The Department of English at SUNY New Paltz will welcome Ben Lerner, the renowned novelist, poet and literary critic, as the keynote speaker for the 37th annual English Graduate Symposium on Thursday, April 3.

Lerner’s keynote will take place at 7:30 p.m. in the Coykendall Science Building Auditorium. He will stick around for a Q&A and book signing after his talk, which is free and open to the public.

The English Graduate Symposium is a long-running showcase of original creative work and critical essays by New Paltz graduate students pursuing master’s degrees in English.
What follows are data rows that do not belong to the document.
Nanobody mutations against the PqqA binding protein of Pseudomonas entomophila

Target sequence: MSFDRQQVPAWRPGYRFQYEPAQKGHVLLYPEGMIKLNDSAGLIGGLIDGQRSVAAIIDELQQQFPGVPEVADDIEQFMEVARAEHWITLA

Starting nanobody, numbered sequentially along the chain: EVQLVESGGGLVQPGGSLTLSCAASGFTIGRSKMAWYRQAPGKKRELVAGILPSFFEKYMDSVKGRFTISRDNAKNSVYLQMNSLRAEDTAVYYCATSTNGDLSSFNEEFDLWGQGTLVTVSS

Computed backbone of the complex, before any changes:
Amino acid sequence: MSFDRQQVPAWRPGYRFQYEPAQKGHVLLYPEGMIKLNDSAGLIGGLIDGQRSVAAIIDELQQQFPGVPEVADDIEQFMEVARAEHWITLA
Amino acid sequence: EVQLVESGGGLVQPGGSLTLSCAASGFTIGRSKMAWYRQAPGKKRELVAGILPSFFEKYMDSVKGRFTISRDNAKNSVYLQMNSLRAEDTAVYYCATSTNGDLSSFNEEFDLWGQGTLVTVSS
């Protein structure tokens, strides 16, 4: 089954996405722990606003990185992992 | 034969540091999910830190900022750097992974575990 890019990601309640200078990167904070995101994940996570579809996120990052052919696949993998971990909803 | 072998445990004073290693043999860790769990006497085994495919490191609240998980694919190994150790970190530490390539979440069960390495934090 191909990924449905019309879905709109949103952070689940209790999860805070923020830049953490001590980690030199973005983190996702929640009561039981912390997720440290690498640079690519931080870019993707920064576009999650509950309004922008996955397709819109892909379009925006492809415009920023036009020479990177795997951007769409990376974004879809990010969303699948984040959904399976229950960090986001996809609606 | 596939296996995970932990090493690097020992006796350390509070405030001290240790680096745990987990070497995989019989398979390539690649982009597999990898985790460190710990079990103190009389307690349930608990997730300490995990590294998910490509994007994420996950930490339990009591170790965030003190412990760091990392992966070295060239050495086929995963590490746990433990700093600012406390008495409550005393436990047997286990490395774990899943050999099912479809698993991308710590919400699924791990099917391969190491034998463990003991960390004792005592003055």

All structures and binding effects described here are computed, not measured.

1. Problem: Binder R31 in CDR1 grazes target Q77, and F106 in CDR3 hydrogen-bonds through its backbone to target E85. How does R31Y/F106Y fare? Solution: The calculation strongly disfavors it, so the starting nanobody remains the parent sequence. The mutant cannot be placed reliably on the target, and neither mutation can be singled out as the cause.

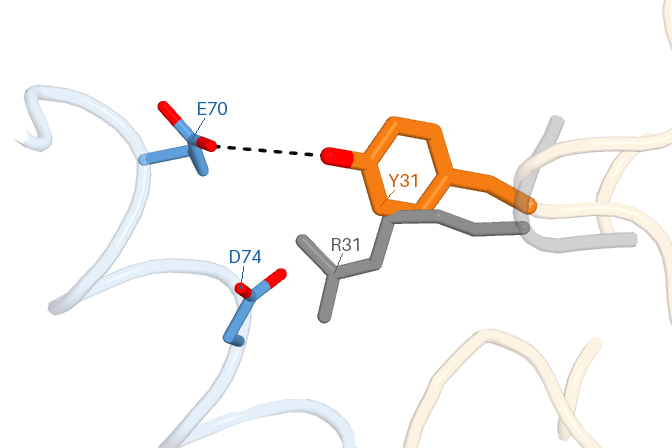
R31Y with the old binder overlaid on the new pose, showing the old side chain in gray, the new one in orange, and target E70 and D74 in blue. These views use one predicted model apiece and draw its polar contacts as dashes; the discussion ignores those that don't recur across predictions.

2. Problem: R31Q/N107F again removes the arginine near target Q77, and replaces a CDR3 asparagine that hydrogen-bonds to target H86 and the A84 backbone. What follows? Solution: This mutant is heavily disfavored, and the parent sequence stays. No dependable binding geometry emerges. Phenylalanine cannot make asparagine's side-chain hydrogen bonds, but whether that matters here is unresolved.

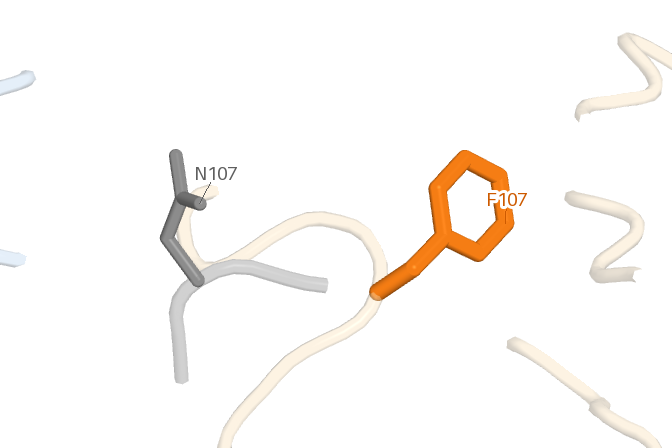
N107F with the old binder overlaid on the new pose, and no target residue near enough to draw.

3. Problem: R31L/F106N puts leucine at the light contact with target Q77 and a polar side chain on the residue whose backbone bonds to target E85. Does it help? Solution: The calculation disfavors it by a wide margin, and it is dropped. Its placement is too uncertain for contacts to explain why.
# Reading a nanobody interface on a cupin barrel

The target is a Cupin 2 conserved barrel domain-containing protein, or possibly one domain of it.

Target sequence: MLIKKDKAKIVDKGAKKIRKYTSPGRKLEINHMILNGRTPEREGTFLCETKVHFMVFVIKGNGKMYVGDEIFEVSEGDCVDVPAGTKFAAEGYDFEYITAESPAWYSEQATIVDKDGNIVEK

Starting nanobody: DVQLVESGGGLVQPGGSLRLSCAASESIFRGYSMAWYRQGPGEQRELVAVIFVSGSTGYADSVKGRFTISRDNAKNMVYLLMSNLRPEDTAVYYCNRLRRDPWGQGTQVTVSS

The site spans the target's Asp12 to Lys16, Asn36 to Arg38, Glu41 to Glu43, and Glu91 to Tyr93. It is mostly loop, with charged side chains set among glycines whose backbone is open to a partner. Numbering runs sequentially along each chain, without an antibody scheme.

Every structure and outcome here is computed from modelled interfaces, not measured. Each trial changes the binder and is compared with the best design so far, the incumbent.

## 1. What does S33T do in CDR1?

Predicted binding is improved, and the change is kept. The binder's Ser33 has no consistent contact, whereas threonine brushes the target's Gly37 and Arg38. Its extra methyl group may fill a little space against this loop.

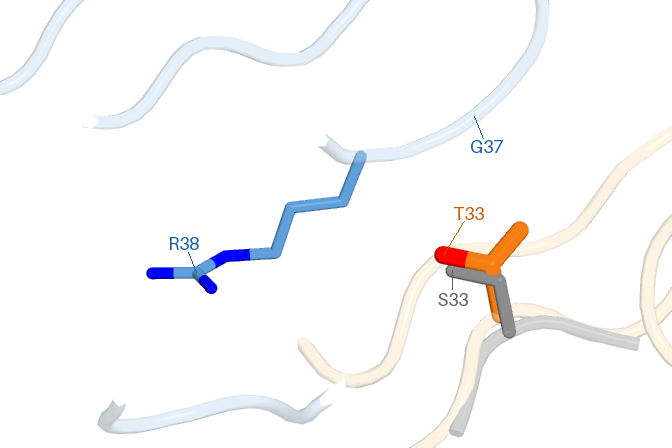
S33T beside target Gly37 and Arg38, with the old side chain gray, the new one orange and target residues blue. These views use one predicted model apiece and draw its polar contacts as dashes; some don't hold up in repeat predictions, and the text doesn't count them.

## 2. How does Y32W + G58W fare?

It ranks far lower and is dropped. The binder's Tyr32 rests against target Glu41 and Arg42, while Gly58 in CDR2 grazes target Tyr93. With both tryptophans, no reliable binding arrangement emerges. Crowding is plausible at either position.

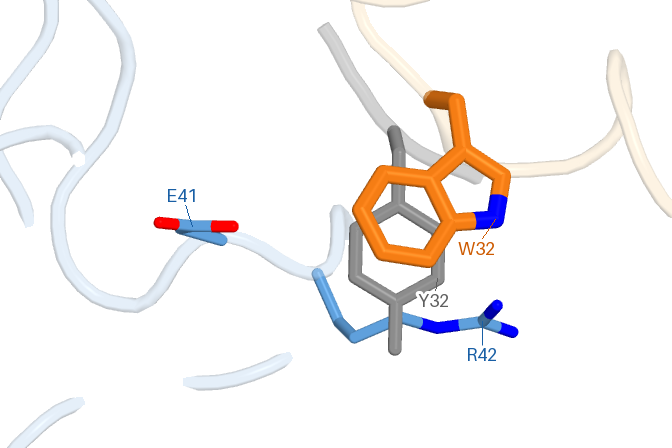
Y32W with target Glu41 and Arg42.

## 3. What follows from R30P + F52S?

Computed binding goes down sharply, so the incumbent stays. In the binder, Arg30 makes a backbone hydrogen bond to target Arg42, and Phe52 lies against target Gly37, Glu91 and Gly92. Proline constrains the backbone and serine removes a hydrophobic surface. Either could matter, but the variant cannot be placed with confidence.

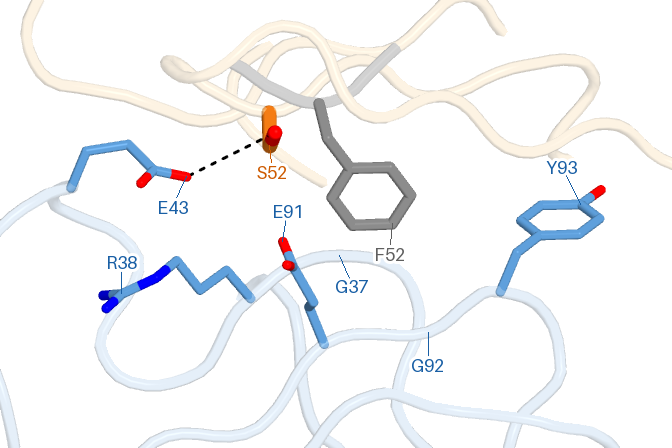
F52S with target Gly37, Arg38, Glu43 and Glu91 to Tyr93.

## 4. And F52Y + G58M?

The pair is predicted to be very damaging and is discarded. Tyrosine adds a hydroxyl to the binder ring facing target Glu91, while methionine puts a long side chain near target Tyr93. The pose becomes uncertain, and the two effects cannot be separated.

Presentations will run from 1:30 to 5:30 p.m. in the Samuel Dorsky Museum of Art on campus, in the Chandler/North gallery.

This year’s work is grounded in the theme “The I Who Is Not Me,” with students investigating the differences between narrated selves and writing selves, as well as the differences between the world that is and the world that may come to be.

Learn more here about the Department of English at SUNY New Paltz.

 

About Ben Lerner

An award-winning poet, novelist, essayist and critic, Lerner is the author of several full-length poetry collections, most recently including “The Lights” (Farrar, Straus and Giroux, 2023), and a highly regarded trilogy of novels in which he blends autobiography and fiction–“Leaving the Atocha Station,” “10:04” and “The Topeka School,” which was a finalist for the Pulitzer Prize for Fiction in 2020.

“We are incredibly fortunate to have Ben Lerner on our campus,” said Mary Holland, professor of English at SUNY New Paltz and co-coordinator of the Symposium. “He’s not just widely renowned and accomplished; he’s one of my absolute favorite writers to read and teach. His work is smart, funny, and big-hearted, and interested in the things we care about today as a society, like climate change and consumerism, and as individuals—like making art and loving each other well.”

Kristopher Jansma, director of the Creative Writing program at New Paltz, is thrilled to have a writer like Lerner spending time with our students. “It is truly a rare thing for them to get feedback and even collaborate with an author as accomplished and thoughtful as Lerner.”

Lerner has been recognized with a Fulbright Scholarship, a Guggenheim Fellowship, and a MacArthur Fellowship, and his individual publications have received many national and international awards.

As an educator, Lerner has taught at California College of the Arts, the University of Pittsburgh and Brooklyn College, where he is currently a Distinguished Professor in the English Department.